Я громко хохочу, смотря в зеркало — в моих глазах медленно тает зелень.


Артур пришел за полчаса перед обедом, сходу стал перечислять новые задания. Я невозмутимо стала за ним записывать, и он вдруг замедлился, странно на меня смотря.

— Что-то случилось? Вы остановились, — говорю невинным тоном, хлопая глазами. Он с недоверием на меня смотрит, я на удивление спокойна, он этого не ждал. Потом отводит взгляд и начинает быстро и осторожно осматривать окружающих. На Свете его глаза надолго задерживаются, я отворачиваюсь к монитору и начинаю что-то печатать, потому что прекрасно знаю, что именно он видит. Вокруг Светы — праздничная ленточка, которая постепенно всасывается внутрь, она счастлива, потому что позвонила с утра Игорю и они помирились. На Артура она и не смотрит.
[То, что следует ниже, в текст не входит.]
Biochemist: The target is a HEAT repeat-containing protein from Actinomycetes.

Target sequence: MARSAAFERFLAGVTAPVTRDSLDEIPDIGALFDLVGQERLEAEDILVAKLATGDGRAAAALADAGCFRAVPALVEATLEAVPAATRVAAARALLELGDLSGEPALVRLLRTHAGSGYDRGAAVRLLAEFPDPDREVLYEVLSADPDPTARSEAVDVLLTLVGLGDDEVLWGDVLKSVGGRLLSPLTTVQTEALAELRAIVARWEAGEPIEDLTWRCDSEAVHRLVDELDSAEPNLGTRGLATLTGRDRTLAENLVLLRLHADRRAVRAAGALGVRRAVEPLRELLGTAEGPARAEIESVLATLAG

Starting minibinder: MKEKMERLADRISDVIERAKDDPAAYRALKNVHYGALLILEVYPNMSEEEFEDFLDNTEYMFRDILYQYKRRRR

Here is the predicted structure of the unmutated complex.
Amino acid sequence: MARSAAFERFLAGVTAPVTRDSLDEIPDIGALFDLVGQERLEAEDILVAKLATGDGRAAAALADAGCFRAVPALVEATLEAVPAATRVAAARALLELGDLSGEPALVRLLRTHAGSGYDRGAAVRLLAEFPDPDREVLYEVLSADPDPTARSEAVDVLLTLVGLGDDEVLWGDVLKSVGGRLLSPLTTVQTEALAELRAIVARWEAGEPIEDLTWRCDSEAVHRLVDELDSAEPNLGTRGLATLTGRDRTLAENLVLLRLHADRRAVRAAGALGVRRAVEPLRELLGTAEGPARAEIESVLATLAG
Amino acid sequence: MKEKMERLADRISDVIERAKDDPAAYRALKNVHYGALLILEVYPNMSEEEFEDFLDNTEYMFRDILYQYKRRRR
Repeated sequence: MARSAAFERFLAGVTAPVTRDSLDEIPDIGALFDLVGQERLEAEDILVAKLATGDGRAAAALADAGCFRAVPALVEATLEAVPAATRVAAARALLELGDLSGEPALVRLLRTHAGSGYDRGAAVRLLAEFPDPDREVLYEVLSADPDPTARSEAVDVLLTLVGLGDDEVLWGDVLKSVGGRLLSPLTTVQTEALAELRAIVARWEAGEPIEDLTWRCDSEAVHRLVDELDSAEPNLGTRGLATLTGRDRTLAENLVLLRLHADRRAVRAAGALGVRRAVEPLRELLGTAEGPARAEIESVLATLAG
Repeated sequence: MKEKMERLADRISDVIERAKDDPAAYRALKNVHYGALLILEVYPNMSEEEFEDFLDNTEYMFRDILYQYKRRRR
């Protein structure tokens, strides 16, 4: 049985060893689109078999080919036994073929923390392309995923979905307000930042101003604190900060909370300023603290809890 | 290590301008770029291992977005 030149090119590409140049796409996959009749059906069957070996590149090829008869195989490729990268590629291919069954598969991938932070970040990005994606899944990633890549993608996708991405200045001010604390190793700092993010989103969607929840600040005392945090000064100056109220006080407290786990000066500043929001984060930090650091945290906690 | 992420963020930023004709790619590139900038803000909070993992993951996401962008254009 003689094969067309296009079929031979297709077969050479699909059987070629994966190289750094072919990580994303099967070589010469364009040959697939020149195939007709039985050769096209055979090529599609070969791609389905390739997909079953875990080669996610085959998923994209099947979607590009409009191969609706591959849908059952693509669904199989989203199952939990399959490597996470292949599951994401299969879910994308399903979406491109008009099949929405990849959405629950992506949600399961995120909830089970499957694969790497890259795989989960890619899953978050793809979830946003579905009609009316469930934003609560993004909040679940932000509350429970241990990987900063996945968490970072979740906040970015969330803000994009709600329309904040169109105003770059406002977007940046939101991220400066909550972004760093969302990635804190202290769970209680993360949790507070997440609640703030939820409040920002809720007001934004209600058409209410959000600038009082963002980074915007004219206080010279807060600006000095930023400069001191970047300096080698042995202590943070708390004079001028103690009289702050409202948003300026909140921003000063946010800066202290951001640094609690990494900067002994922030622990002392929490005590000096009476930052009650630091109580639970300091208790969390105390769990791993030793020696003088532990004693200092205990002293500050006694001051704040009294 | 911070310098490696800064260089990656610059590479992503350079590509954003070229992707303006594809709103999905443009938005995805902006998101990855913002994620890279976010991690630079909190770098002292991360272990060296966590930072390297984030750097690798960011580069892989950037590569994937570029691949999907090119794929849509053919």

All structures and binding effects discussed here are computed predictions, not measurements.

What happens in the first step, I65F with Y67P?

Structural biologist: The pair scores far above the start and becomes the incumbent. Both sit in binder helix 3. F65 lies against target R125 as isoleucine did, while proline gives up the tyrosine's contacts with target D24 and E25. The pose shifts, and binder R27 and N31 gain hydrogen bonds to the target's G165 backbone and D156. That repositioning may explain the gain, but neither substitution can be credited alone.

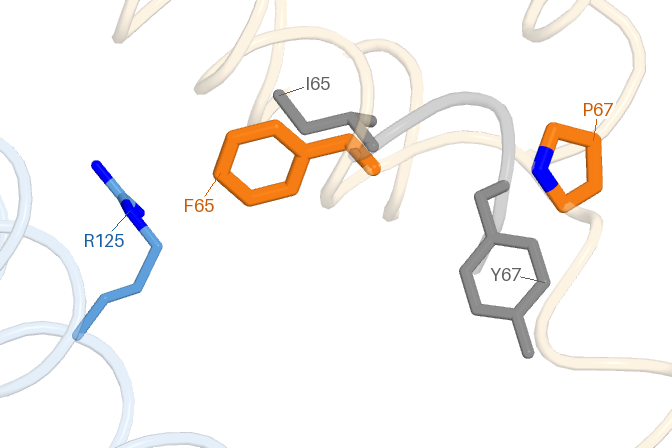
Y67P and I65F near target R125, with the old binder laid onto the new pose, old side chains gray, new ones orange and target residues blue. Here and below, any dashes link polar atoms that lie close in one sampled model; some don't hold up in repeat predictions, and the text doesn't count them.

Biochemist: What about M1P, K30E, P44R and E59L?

— Хм, — Артур переводит взгляд на меня и я вижу, как его глаза опасно разгораются.

— Пойдем, поговорим, — хватает меня за руку. Тут же выдираю ее назад. Впрочем, поговорить я не против и иду за ним по коридору, вниз по лестнице и в машину.

Ехать мы никуда не собираемся. Артур криво улыбается.
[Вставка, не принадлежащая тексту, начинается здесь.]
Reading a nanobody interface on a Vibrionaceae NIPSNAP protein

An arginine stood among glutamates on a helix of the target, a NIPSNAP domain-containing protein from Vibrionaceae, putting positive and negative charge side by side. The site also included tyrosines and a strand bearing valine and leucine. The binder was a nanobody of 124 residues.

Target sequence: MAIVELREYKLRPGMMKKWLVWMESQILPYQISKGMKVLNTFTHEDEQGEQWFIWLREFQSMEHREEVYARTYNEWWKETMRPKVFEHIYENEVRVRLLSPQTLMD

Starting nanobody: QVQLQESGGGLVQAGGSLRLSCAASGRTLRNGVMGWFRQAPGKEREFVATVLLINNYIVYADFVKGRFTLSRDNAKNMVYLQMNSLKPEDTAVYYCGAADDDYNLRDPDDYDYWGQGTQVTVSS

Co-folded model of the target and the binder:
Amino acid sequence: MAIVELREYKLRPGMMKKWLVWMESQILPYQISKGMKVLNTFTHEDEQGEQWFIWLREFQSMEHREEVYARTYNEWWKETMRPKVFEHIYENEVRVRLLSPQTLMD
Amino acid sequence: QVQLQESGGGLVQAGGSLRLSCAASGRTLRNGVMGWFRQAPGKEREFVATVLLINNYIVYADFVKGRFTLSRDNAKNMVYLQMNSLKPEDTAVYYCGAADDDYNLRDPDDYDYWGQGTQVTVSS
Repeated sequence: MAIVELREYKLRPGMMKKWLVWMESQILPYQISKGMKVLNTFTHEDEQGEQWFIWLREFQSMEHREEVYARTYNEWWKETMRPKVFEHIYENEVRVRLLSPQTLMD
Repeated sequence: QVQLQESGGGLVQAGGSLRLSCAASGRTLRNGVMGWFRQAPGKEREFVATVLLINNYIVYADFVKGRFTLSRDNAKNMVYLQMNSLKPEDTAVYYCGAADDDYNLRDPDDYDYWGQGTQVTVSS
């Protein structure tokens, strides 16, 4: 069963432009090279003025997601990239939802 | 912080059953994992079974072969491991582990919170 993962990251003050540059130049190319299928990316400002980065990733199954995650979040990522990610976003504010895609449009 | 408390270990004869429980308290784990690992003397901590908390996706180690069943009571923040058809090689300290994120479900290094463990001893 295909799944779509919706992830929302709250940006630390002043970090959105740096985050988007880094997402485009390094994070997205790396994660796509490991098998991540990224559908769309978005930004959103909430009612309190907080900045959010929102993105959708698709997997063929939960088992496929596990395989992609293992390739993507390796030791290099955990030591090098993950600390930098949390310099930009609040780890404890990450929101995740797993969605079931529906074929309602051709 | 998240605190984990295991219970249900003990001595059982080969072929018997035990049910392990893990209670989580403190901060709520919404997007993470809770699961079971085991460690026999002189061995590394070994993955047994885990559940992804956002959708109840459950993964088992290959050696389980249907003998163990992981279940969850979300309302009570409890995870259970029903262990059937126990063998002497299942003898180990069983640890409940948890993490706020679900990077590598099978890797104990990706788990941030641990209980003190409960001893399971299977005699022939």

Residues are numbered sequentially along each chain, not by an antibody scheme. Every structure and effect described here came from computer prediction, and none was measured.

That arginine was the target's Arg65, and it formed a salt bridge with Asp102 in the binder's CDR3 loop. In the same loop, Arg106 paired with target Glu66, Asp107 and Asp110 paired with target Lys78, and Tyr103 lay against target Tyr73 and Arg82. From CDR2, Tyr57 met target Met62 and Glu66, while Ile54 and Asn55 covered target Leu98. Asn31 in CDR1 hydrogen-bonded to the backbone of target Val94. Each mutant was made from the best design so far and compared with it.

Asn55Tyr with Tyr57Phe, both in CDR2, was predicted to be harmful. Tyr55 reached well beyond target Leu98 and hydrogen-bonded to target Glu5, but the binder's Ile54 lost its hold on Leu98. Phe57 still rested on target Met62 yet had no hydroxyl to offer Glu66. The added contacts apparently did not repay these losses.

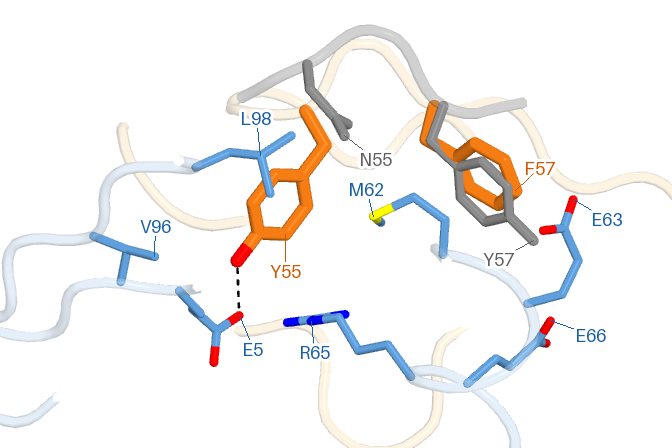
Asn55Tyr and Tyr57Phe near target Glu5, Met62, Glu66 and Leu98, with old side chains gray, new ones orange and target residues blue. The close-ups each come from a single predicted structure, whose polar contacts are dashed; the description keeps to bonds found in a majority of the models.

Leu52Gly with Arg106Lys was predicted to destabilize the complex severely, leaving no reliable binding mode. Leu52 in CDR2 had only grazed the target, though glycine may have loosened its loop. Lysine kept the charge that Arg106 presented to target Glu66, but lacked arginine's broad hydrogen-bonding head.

— Что случилось? — вдруг интересуется он. — Что ты с ней сделала, это что, ревность?

— Что? — рычу в мгновенной ярости. — Что я с ней сделала? Это что ты с ней сделал? Как ты вообще посмел! Я тебе не позволю вытворять с ней такое! Теперь-то уж ты точно до нее не доберешься!

— Ничего, — равнодушно говорит он. — Есть же еще… Маша.

От неожиданности меня захлестывает страх за Машу.

— Ты не посмеешь, — шепчу, но в его невозмутимых бездонных глазах горят багровые угли. Еще как посмеет!

— Пока давай вернемся к вопросу, что же произошло. Я-то как раз прекрасно знаю, что именно я с ней сделал, — вдруг вспыхивает чернота его глаз. — А ты, представляешь хотя бы примерно?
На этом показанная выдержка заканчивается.